#### Input records ####
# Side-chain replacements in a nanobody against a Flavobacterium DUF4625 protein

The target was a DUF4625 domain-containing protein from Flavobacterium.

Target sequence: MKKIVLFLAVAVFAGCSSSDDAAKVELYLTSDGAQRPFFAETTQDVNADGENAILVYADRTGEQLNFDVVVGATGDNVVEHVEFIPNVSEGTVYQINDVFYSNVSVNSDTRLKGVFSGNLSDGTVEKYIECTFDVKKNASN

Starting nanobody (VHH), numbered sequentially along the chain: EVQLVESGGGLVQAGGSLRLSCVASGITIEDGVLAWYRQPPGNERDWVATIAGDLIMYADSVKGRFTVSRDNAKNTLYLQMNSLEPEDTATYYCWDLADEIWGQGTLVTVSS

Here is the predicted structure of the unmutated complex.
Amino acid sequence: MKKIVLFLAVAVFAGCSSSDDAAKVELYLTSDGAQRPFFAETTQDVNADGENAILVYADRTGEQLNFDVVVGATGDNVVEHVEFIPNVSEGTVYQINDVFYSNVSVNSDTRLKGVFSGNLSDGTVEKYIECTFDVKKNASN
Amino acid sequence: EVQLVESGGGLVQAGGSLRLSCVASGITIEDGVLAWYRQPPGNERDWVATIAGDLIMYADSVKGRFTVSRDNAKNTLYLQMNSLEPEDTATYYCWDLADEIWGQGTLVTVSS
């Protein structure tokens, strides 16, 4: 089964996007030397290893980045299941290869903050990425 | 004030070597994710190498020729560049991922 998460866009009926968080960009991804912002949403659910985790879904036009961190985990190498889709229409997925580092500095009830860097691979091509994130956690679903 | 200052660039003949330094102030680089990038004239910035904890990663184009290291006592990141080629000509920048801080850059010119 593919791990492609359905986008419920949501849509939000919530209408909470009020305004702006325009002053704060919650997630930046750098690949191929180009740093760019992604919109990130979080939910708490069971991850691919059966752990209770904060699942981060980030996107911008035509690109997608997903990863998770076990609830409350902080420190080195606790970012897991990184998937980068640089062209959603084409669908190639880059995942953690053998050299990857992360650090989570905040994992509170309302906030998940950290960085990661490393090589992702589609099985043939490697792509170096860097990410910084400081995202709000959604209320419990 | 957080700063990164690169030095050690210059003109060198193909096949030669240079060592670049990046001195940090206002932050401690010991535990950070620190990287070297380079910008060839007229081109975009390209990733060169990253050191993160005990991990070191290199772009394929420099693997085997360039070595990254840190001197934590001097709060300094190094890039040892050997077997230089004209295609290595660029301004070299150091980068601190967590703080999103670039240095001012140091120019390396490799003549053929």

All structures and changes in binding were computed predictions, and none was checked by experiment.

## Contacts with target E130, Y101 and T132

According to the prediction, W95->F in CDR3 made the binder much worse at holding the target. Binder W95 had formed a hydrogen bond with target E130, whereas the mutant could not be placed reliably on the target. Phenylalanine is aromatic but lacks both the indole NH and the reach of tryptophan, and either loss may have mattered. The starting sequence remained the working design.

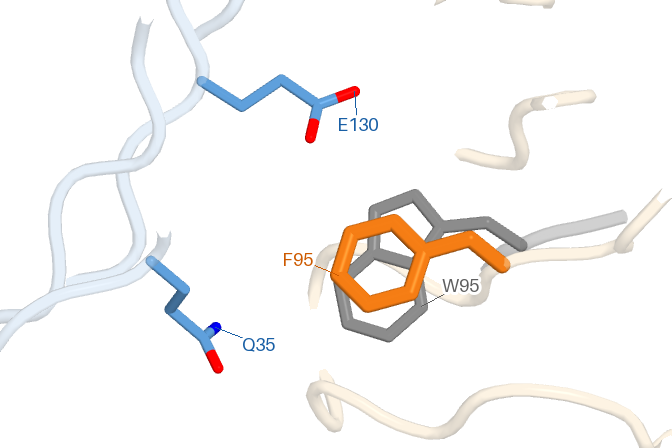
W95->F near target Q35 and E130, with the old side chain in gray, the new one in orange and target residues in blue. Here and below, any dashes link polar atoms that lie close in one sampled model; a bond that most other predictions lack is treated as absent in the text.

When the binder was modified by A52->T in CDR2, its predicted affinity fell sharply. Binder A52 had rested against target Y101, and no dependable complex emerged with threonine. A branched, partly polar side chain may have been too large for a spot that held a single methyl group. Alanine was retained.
####
What is needed>
Using the records, find the number of lines in which the string "chain" occurs. Reply with that number alone.

Response to this exercise>
4